▶ [Task prompt] Would you print the data below exactly, leaving out every picture?

▶ [Exercise inputs]
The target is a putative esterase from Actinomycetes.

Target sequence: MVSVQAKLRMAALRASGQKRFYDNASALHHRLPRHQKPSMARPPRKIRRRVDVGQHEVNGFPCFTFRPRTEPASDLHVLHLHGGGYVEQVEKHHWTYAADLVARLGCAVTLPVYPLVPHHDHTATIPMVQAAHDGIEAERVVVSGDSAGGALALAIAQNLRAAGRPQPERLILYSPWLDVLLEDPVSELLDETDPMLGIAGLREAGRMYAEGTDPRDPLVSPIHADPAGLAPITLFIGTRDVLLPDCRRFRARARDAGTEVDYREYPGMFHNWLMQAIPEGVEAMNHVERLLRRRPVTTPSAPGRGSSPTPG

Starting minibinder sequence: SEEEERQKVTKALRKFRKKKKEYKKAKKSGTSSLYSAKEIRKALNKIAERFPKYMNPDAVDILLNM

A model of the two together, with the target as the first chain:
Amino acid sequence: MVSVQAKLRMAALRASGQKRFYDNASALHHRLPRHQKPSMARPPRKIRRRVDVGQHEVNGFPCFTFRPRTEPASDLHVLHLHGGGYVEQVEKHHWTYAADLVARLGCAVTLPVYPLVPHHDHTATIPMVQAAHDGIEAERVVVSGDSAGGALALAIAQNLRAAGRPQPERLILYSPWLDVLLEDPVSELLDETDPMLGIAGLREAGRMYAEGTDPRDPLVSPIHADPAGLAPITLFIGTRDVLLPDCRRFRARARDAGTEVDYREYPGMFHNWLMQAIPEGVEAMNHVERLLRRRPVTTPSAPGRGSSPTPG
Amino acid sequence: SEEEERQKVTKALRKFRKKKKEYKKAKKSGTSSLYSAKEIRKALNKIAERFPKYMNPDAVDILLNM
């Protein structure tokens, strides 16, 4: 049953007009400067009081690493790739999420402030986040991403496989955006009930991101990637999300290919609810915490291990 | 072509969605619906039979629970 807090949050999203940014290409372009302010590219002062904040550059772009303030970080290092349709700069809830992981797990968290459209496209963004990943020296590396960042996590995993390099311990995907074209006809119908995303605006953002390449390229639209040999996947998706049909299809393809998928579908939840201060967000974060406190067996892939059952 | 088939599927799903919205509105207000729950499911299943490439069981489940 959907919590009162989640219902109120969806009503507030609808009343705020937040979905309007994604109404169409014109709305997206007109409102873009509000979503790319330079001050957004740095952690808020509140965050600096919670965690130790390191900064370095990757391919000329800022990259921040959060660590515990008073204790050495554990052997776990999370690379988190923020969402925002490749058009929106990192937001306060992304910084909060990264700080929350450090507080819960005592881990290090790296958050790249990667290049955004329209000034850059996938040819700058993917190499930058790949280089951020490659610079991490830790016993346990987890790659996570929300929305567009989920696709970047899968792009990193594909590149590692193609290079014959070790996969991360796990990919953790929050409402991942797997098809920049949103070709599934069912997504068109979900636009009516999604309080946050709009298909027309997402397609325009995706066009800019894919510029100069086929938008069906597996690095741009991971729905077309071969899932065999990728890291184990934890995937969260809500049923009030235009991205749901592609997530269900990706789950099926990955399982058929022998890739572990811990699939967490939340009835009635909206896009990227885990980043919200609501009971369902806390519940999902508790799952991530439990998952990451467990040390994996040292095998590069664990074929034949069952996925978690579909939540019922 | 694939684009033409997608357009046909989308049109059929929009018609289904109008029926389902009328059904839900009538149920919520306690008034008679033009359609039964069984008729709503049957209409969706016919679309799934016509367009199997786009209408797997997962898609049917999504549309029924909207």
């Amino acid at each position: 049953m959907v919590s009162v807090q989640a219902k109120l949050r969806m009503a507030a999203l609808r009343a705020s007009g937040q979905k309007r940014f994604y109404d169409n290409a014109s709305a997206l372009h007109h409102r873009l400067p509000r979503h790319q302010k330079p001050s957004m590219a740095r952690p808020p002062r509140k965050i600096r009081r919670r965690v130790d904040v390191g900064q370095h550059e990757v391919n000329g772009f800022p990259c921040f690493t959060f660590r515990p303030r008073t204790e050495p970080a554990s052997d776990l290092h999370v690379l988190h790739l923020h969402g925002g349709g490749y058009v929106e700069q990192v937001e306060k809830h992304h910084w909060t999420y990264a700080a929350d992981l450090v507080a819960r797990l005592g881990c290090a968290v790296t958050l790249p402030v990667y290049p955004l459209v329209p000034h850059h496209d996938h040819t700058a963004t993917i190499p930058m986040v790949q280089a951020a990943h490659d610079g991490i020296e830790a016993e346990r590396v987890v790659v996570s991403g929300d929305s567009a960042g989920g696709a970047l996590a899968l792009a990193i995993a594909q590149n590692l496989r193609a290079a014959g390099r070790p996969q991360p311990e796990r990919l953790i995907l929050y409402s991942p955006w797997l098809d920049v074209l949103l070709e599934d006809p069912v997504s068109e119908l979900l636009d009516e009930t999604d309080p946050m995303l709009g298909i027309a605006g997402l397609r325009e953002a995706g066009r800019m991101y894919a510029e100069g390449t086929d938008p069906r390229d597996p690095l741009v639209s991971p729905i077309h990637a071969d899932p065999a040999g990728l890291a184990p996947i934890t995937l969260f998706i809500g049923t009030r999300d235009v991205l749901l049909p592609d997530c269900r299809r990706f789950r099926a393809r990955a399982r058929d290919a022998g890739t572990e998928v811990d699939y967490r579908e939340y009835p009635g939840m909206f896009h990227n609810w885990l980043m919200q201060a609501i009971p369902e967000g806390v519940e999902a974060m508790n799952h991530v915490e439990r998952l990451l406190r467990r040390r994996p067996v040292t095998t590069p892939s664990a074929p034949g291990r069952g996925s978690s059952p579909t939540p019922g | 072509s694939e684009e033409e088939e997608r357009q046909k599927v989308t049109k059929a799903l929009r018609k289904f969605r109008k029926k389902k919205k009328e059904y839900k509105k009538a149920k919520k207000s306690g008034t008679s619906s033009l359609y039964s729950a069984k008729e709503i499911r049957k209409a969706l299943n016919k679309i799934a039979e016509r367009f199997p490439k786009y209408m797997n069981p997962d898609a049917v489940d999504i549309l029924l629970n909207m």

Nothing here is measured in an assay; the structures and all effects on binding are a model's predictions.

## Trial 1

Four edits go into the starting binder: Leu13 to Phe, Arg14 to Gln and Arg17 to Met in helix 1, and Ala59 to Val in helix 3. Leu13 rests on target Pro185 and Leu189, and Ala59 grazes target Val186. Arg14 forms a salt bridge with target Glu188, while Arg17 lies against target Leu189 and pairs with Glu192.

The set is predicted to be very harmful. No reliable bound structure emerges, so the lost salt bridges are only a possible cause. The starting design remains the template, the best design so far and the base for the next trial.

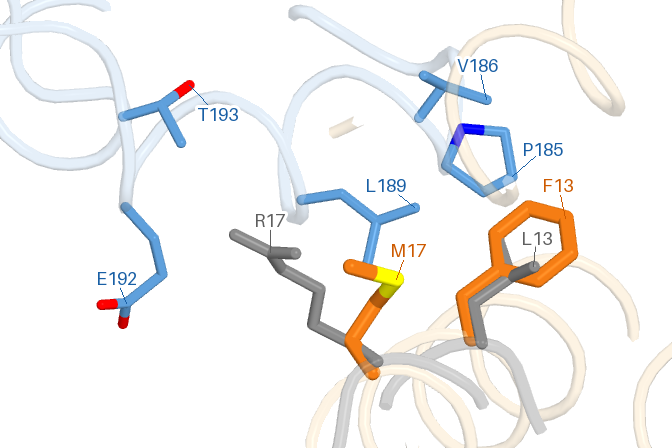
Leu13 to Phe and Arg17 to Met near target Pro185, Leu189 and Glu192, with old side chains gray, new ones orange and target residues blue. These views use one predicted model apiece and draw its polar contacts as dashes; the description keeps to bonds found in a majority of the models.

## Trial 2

▶ [Exercise response]
The target is a putative esterase from Actinomycetes.

Target sequence: MVSVQAKLRMAALRASGQKRFYDNASALHHRLPRHQKPSMARPPRKIRRRVDVGQHEVNGFPCFTFRPRTEPASDLHVLHLHGGGYVEQVEKHHWTYAADLVARLGCAVTLPVYPLVPHHDHTATIPMVQAAHDGIEAERVVVSGDSAGGALALAIAQNLRAAGRPQPERLILYSPWLDVLLEDPVSELLDETDPMLGIAGLREAGRMYAEGTDPRDPLVSPIHADPAGLAPITLFIGTRDVLLPDCRRFRARARDAGTEVDYREYPGMFHNWLMQAIPEGVEAMNHVERLLRRRPVTTPSAPGRGSSPTPG

Starting minibinder sequence: SEEEERQKVTKALRKFRKKKKEYKKAKKSGTSSLYSAKEIRKALNKIAERFPKYMNPDAVDILLNM

A model of the two together, with the target as the first chain:
Amino acid sequence: MVSVQAKLRMAALRASGQKRFYDNASALHHRLPRHQKPSMARPPRKIRRRVDVGQHEVNGFPCFTFRPRTEPASDLHVLHLHGGGYVEQVEKHHWTYAADLVARLGCAVTLPVYPLVPHHDHTATIPMVQAAHDGIEAERVVVSGDSAGGALALAIAQNLRAAGRPQPERLILYSPWLDVLLEDPVSELLDETDPMLGIAGLREAGRMYAEGTDPRDPLVSPIHADPAGLAPITLFIGTRDVLLPDCRRFRARARDAGTEVDYREYPGMFHNWLMQAIPEGVEAMNHVERLLRRRPVTTPSAPGRGSSPTPG
Amino acid sequence: SEEEERQKVTKALRKFRKKKKEYKKAKKSGTSSLYSAKEIRKALNKIAERFPKYMNPDAVDILLNM
């Protein structure tokens, strides 16, 4: 049953007009400067009081690493790739999420402030986040991403496989955006009930991101990637999300290919609810915490291990 | 072509969605619906039979629970 807090949050999203940014290409372009302010590219002062904040550059772009303030970080290092349709700069809830992981797990968290459209496209963004990943020296590396960042996590995993390099311990995907074209006809119908995303605006953002390449390229639209040999996947998706049909299809393809998928579908939840201060967000974060406190067996892939059952 | 088939599927799903919205509105207000729950499911299943490439069981489940 959907919590009162989640219902109120969806009503507030609808009343705020937040979905309007994604109404169409014109709305997206007109409102873009509000979503790319330079001050957004740095952690808020509140965050600096919670965690130790390191900064370095990757391919000329800022990259921040959060660590515990008073204790050495554990052997776990999370690379988190923020969402925002490749058009929106990192937001306060992304910084909060990264700080929350450090507080819960005592881990290090790296958050790249990667290049955004329209000034850059996938040819700058993917190499930058790949280089951020490659610079991490830790016993346990987890790659996570929300929305567009989920696709970047899968792009990193594909590149590692193609290079014959070790996969991360796990990919953790929050409402991942797997098809920049949103070709599934069912997504068109979900636009009516999604309080946050709009298909027309997402397609325009995706066009800019894919510029100069086929938008069906597996690095741009991971729905077309071969899932065999990728890291184990934890995937969260809500049923009030235009991205749901592609997530269900990706789950099926990955399982058929022998890739572990811990699939967490939340009835009635909206896009990227885990980043919200609501009971369902806390519940999902508790799952991530439990998952990451467990040390994996040292095998590069664990074929034949069952996925978690579909939540019922 | 694939684009033409997608357009046909989308049109059929929009018609289904109008029926389902009328059904839900009538149920919520306690008034008679033009359609039964069984008729709503049957209409969706016919679309799934016509367009199997786009209408797997997962898609049917999504549309029924909207």
């Amino acid at each position: 049953m959907v919590s009162v807090q989640a219902k109120l949050r969806m009503a507030a999203l609808r009343a705020s007009g937040q979905k309007r940014f994604y109404d169409n290409a014109s709305a997206l372009h007109h409102r873009l400067p509000r979503h790319q302010k330079p001050s957004m590219a740095r952690p808020p002062r509140k965050i600096r009081r919670r965690v130790d904040v390191g900064q370095h550059e990757v391919n000329g772009f800022p990259c921040f690493t959060f660590r515990p303030r008073t204790e050495p970080a554990s052997d776990l290092h999370v690379l988190h790739l923020h969402g925002g349709g490749y058009v929106e700069q990192v937001e306060k809830h992304h910084w909060t999420y990264a700080a929350d992981l450090v507080a819960r797990l005592g881990c290090a968290v790296t958050l790249p402030v990667y290049p955004l459209v329209p000034h850059h496209d996938h040819t700058a963004t993917i190499p930058m986040v790949q280089a951020a990943h490659d610079g991490i020296e830790a016993e346990r590396v987890v790659v996570s991403g929300d929305s567009a960042g989920g696709a970047l996590a899968l792009a990193i995993a594909q590149n590692l496989r193609a290079a014959g390099r070790p996969q991360p311990e796990r990919l953790i995907l929050y409402s991942p955006w797997l098809d920049v074209l949103l070709e599934d006809p069912v997504s068109e119908l979900l636009d009516e009930t999604d309080p946050m995303l709009g298909i027309a605006g997402l397609r325009e953002a995706g066009r800019m991101y894919a510029e100069g390449t086929d938008p069906r390229d597996p690095l741009v639209s991971p729905i077309h990637a071969d899932p065999a040999g990728l890291a184990p996947i934890t995937l969260f998706i809500g049923t009030r999300d235009v991205l749901l049909p592609d997530c269900r299809r990706f789950r099926a393809r990955a399982r058929d290919a022998g890739t572990e998928v811990d699939y967490r579908e939340y009835p009635g939840m909206f896009h990227n609810w885990l980043m919200q201060a609501i009971p369902e967000g806390v519940e999902a974060m508790n799952h991530v915490e439990r998952l990451l406190r467990r040390r994996p067996v040292t095998t590069p892939s664990a074929p034949g291990r069952g996925s978690s059952p579909t939540p019922g | 072509s694939e684009e033409e088939e997608r357009q046909k599927v989308t049109k059929a799903l929009r018609k289904f969605r109008k029926k389902k919205k009328e059904y839900k509105k009538a149920k919520k207000s306690g008034t008679s619906s033009l359609y039964s729950a069984k008729e709503i499911r049957k209409a969706l299943n016919k679309i799934a039979e016509r367009f199997p490439k786009y209408m797997n069981p997962d898609a049917v489940d999504i549309l029924l629970n909207m």

Nothing here is measured in an assay; the structures and all effects on binding are a model's predictions.

## Trial 1

Four edits go into the starting binder: Leu13 to Phe, Arg14 to Gln and Arg17 to Met in helix 1, and Ala59 to Val in helix 3. Leu13 rests on target Pro185 and Leu189, and Ala59 grazes target Val186. Arg14 forms a salt bridge with target Glu188, while Arg17 lies against target Leu189 and pairs with Glu192.

The set is predicted to be very harmful. No reliable bound structure emerges, so the lost salt bridges are only a possible cause. The starting design remains the template, the best design so far and the base for the next trial.

Leu13 to Phe and Arg17 to Met near target Pro185, Leu189 and Glu192, with old side chains gray, new ones orange and target residues blue. These views use one predicted model apiece and draw its polar contacts as dashes; the description keeps to bonds found in a majority of the models.

## Trial 2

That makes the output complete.